Of roughly 2,400 Election Day polling locations across the state, only three—one each in disaster-declared Columbia, Lowndes, and Richmond counties—were certain to be relocated because of Helene-imposed damage, officials from the Georgia secretary of state office said during the press conference.
There are only “a handful” of U.S. Postal Service offices that remain closed in Helene’s wake, they said, calculating that those post offices generally processed about 700 mail-in ballots in the past few election cycles.
Officials are making sure voters know they can get ballots at another post office or arrange an alternative delivery method, they said.
“Every vote matters,” Raffensperger said, “because every voter matters.”
He praised the state’s response to the storm, which prioritized ensuring resources were available to accommodate the approaching election.
“Georgia’s Emergency Management Agency, linemen from Georgia Power and other utilities, all the state and local first responders, and legions of citizen volunteers and faith-based organizations are doing a great job at getting people fed, housed, and back on their feet,” Raffensperger said. “But this was a massive and deadly storm, and recovery is likely to take awhile. We applaud Gov. Kemp for prioritizing the response.”
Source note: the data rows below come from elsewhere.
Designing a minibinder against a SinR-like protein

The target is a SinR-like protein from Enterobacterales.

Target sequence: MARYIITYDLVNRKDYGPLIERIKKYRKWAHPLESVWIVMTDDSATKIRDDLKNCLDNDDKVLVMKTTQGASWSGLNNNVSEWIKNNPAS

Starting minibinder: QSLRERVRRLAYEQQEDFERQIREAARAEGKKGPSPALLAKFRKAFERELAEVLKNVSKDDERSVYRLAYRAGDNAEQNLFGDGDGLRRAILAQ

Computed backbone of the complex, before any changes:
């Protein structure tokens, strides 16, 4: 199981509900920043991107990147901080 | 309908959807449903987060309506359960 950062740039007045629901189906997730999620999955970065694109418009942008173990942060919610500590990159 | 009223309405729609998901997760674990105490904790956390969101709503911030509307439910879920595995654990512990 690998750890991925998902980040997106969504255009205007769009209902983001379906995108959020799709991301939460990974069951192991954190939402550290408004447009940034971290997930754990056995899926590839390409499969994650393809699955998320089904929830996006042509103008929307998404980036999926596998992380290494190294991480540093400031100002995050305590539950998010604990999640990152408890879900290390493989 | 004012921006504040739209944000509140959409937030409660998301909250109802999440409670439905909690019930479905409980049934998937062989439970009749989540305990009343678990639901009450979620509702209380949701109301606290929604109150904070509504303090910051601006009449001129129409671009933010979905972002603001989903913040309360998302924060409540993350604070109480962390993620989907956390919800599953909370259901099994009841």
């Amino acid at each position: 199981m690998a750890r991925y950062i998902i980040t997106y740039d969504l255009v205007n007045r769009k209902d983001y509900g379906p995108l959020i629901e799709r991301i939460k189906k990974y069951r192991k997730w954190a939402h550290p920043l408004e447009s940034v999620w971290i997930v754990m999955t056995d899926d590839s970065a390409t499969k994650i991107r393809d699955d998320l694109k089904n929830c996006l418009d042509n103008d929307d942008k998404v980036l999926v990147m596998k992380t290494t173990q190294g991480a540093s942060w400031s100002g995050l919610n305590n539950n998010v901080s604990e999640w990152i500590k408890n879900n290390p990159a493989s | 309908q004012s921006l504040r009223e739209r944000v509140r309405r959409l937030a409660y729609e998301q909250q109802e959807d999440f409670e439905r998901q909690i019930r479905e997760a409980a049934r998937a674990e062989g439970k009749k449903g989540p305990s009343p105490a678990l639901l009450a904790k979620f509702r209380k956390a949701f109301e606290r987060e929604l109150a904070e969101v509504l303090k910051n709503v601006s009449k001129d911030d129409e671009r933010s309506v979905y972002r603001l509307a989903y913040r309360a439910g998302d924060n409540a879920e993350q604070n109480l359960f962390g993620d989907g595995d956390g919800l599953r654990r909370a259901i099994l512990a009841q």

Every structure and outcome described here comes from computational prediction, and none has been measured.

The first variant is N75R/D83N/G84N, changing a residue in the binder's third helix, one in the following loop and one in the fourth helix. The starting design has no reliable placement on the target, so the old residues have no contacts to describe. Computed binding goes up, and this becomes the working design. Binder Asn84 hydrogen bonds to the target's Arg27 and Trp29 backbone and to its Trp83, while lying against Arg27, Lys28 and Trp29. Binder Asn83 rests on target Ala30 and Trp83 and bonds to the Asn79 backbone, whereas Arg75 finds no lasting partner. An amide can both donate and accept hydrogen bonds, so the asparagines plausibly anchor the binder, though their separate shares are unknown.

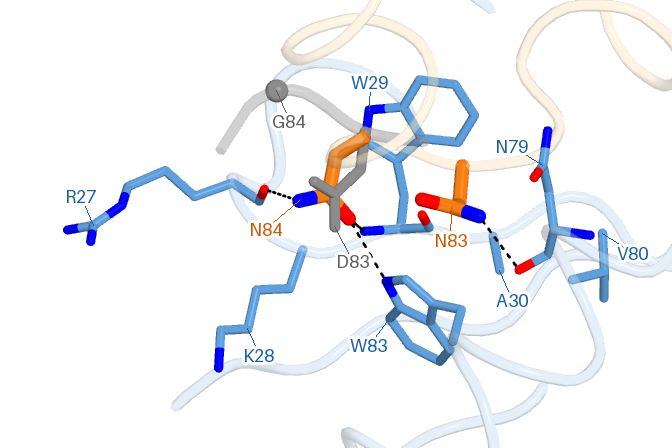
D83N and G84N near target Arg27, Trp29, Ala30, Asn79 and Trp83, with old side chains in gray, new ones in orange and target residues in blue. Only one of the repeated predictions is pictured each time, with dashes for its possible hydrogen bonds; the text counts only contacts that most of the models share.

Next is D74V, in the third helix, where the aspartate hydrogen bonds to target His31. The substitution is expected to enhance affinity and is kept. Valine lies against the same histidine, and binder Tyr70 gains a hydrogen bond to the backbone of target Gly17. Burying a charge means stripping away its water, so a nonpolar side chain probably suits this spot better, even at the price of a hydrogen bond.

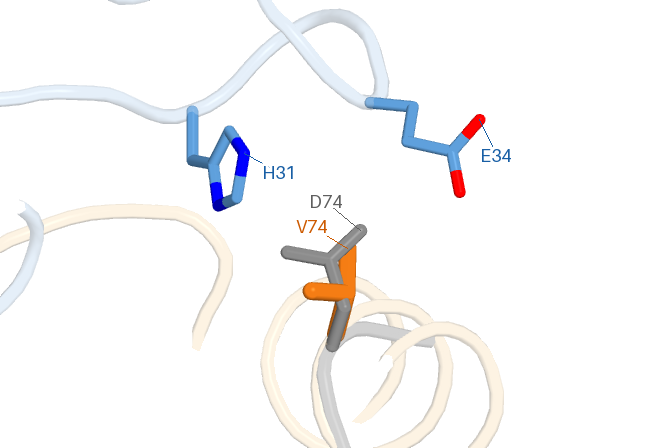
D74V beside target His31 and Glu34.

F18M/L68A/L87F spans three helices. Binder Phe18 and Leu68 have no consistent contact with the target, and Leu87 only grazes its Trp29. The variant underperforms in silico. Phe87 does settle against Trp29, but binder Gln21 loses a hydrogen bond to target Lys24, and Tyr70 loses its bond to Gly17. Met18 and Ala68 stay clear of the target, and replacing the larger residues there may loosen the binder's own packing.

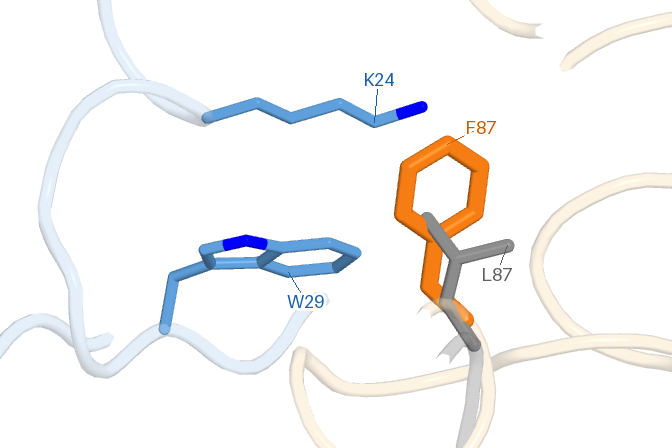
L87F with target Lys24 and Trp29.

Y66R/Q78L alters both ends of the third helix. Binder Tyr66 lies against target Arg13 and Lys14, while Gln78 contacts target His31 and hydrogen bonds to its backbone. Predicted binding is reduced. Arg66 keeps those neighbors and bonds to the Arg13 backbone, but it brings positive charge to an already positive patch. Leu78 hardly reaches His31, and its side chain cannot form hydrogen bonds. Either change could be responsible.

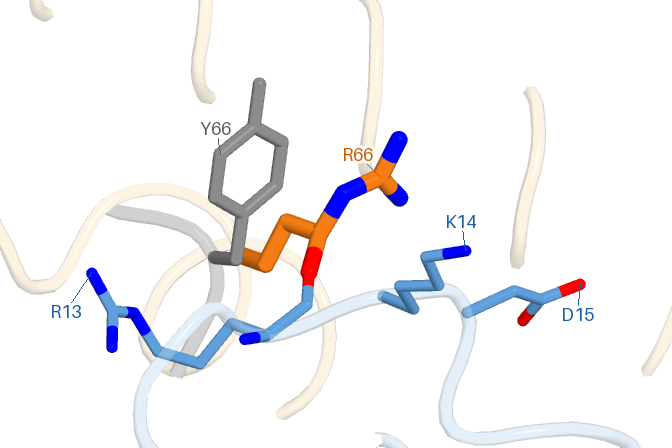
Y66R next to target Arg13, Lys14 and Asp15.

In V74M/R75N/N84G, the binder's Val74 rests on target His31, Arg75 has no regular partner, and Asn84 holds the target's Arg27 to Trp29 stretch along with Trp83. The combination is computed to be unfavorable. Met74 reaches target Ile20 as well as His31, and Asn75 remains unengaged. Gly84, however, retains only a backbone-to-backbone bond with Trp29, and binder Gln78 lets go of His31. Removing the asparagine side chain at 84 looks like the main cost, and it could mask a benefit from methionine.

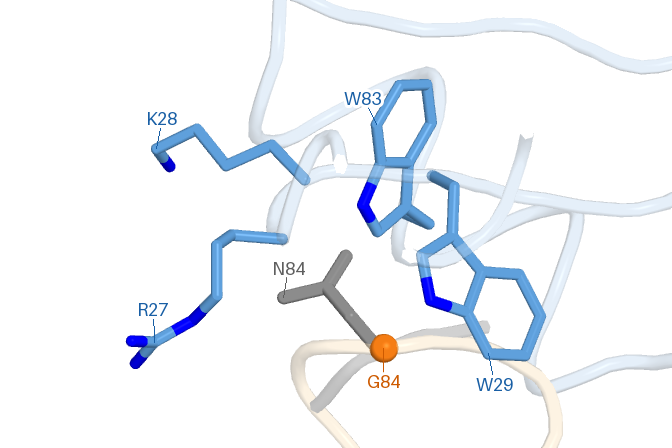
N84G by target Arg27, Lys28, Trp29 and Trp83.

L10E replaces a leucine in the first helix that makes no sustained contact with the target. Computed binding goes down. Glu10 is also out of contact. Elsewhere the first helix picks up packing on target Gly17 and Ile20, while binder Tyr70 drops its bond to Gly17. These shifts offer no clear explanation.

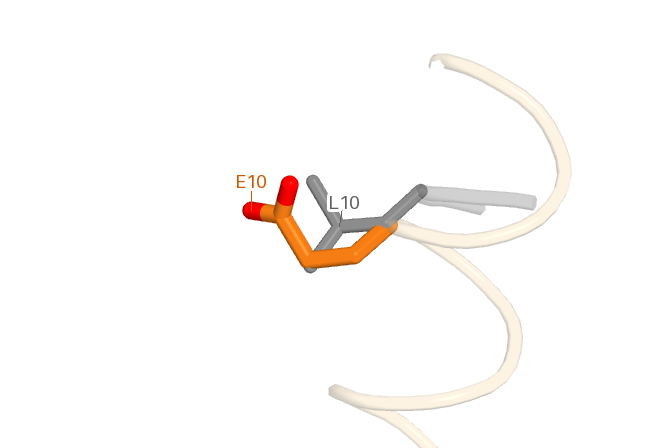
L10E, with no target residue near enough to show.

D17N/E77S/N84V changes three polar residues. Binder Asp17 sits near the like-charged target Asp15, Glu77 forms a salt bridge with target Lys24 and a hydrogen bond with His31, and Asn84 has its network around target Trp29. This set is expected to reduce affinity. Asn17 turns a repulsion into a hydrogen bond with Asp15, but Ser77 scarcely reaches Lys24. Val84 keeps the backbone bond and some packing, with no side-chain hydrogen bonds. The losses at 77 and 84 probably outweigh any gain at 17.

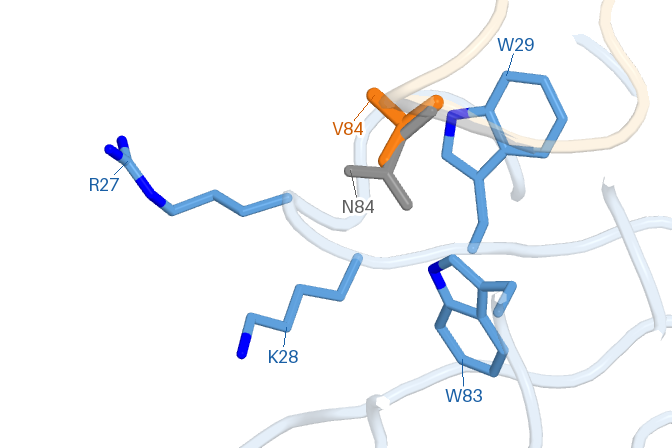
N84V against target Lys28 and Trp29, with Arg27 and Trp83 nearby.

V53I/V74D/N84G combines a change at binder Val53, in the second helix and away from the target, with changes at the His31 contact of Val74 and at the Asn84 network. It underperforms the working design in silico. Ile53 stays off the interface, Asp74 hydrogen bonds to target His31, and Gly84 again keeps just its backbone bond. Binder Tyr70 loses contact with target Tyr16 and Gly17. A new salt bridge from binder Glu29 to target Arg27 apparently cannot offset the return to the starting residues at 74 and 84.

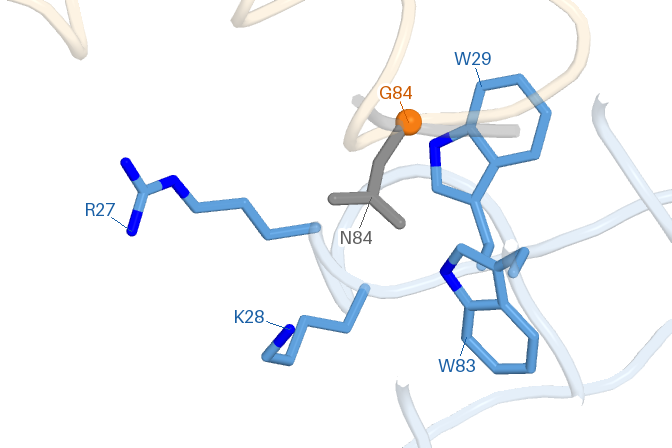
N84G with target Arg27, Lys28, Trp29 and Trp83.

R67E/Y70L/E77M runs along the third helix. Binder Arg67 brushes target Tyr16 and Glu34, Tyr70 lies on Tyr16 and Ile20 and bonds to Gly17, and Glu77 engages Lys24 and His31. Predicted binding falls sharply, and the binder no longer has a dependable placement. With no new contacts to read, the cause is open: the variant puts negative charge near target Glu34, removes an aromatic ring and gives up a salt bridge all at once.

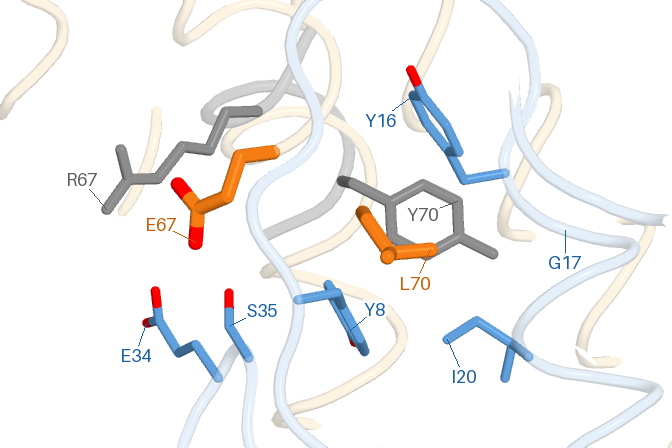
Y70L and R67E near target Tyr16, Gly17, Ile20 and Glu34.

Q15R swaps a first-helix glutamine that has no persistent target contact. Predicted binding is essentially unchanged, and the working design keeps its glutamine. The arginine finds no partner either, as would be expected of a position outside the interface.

North Carolina Lawmakers Could Make Changes
North Carolina could be another matter, and the Republicans who control the state’s Legislature may be more amenable to making accommodations because most of the 25 counties in the Blue Ridge valleys of Southern Appalachia are deep red, and many are still in the throes of emergency response.
The state’s bipartisan SBE, after concluding an emergency meeting on Oct. 7, tweaked several rules in an adopted resolution. Among them is allowing voters to turn in absentee ballots on Election Day at any polling site operated by county elections boards.
Under the resolution, displaced voters can also turn in ballots to another county’s elections board. Normally, voters can turn absentee ballots in only to their county elections board or the state board on Election Day.
SBE Chair Alan Hirsch said the board’s only priority is to ensure “no one is denied the right to vote because of these logistical problems.”
Among those problems is making sure poll workers will be manning their posts on Election Day. Like with many in western North Carolina without phone service, power, and water, it is going to take some time before everyone is accounted for, officials said.
There isn’t much data analyzing how a hurricane could affect an election, much less two back-to-back in two critical battleground states.
A 2022 study by Kevin Morris and Peter Miller for the Brennan Center for Justice found that voter turnout fell below average in the deep red Florida panhandle counties in Hurricane Michael’s October 2018 wake. It also found that voters were uncertain where to vote after the state closed some sites, consolidating them, without ensuring affected voters were aware of the change.
In an executive order, Florida Gov. Ron DeSantis has made some changes in Florida’s 13 Helene disaster counties, including changes to early voting sites. State officials are ensuring voters in those areas are aware.
Decisions by New Jersey officials in 2012 to keep voting accessible to victims of Hurricane Sandy proved more controversial.
A 2014 Rutgers Law School report criticized New Jersey Lt. Gov. Kim Guadagno’s decision, as the state’s top election official, to designate anyone displaced by the storm as an absentee voter eligible to cast ballots by mail and fax, which overwhelmed local election officials but resulted in no discernible change in turnout.